By Fineline Cube 
Jiangsu Hengrui Pharmaceuticals Co., Ltd. (SHA: 600276, HKG: 1276) announced that its next‑generation small‑interfering RNA (siRNA) drug, HRS‑5635 injection, has been proposed for inclusion in the Breakthrough Therapy Designation (BTD) list by the Center for Drug Evaluation (CDE) of China’s National Medical Products Administration (NMPA).
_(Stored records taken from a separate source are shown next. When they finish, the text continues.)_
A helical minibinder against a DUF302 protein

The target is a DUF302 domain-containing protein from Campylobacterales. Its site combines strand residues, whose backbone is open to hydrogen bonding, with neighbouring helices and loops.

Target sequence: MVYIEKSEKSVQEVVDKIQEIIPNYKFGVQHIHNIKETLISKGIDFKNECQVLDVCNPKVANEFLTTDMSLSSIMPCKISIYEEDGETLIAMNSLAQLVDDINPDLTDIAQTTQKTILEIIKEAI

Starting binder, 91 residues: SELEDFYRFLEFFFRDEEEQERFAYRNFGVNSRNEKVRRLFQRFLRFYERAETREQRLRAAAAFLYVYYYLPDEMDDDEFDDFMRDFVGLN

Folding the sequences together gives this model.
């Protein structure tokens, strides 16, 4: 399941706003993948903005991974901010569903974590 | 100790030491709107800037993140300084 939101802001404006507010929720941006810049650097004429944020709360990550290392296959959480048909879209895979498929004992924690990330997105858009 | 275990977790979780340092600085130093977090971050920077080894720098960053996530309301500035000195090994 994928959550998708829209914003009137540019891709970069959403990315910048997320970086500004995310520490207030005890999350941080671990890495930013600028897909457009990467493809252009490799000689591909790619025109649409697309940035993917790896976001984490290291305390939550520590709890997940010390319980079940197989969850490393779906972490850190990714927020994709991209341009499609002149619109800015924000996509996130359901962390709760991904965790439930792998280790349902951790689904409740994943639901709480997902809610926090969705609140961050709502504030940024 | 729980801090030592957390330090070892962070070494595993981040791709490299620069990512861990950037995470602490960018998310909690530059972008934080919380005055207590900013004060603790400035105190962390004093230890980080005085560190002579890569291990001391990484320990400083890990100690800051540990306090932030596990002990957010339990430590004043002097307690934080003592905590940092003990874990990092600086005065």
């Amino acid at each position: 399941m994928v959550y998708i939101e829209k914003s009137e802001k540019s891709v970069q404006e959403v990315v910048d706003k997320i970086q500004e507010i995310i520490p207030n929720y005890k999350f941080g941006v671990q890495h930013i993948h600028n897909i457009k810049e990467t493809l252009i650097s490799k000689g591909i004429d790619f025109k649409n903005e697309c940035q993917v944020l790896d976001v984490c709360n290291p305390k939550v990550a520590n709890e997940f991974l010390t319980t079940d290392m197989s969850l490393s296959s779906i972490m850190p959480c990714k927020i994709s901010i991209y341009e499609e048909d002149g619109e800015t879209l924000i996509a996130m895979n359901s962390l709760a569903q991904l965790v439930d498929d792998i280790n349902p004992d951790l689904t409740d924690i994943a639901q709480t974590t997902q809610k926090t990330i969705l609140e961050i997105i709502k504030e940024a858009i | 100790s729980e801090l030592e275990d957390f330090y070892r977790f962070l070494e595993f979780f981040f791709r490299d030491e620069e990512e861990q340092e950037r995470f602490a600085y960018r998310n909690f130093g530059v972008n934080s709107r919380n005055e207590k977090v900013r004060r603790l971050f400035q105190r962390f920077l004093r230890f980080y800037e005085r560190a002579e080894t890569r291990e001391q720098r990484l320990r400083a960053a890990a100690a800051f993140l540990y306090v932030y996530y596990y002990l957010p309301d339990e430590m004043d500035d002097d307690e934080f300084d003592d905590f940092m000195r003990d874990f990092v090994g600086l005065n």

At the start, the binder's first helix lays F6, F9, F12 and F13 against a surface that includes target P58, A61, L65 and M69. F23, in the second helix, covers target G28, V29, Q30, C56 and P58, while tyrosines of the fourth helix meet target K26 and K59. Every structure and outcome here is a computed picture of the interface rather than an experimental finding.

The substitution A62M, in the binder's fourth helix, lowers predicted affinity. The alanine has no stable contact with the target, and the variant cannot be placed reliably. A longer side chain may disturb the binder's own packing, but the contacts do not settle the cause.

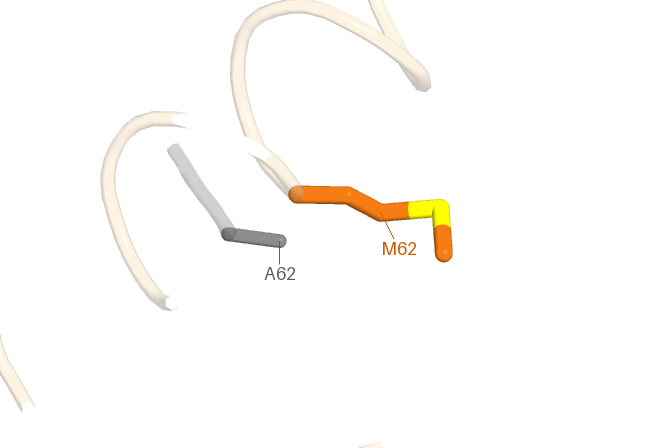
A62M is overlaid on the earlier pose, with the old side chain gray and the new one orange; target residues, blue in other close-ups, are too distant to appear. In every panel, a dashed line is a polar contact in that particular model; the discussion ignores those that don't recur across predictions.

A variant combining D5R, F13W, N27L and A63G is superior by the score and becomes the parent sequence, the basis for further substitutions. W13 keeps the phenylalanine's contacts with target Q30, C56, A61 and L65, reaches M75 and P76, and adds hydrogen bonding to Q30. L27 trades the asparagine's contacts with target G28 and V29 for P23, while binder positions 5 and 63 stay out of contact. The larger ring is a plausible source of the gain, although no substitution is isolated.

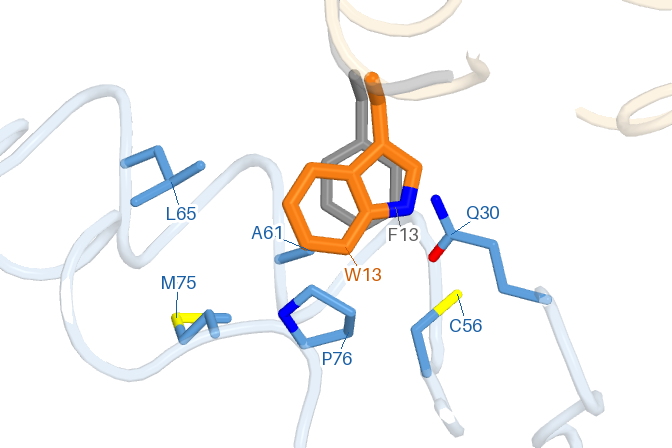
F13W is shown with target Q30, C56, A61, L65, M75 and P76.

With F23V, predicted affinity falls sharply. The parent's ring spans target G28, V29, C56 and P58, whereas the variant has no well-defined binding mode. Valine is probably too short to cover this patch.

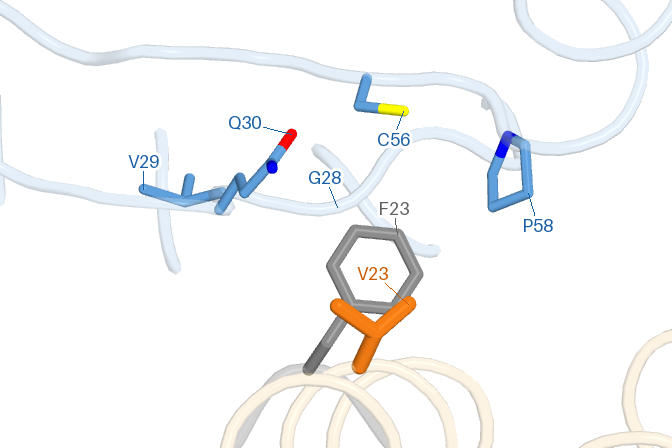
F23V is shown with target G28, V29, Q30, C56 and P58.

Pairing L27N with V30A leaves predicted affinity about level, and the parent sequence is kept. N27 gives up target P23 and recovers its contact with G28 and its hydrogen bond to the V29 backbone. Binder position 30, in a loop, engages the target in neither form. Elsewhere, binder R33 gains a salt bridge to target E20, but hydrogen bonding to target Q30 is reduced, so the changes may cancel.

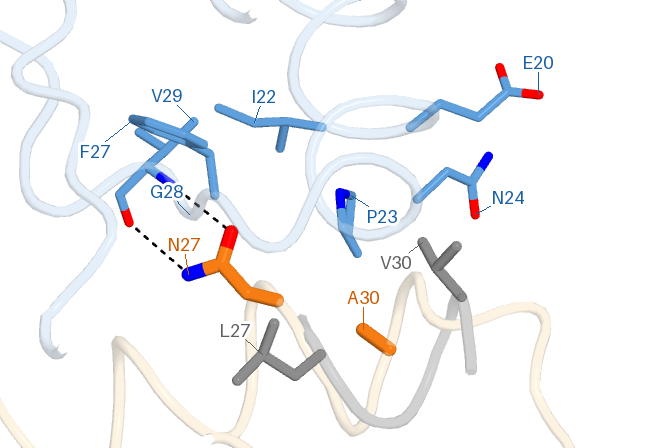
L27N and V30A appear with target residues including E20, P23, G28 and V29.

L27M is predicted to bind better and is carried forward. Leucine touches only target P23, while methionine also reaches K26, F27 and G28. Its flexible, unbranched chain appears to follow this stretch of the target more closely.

The move could fast‑track the approval of a potentially disease‑modifying therapy for chronic hepatitis B (CHB).
What is HRS‑5635?
- Liver‑targeted siRNA engineered to silence hepatitis B virus (HBV) genes.
- Developed independently by Hengrui Pharma using proprietary delivery technology that enhances hepatic uptake and reduces off‑target effects.
- Phase II data show HRS‑5635 monotherapy may increase the functional cure rate of CHB while maintaining a favorable safety profile.
Why BTD Matters
- BTD status gives the drug priority review, accelerated assessment, and potential for priority marketing approval in China.
- No domestic or international siRNA therapy for HBV has yet received regulatory approval, positioning HRS‑5635 as a first‑in‑class candidate.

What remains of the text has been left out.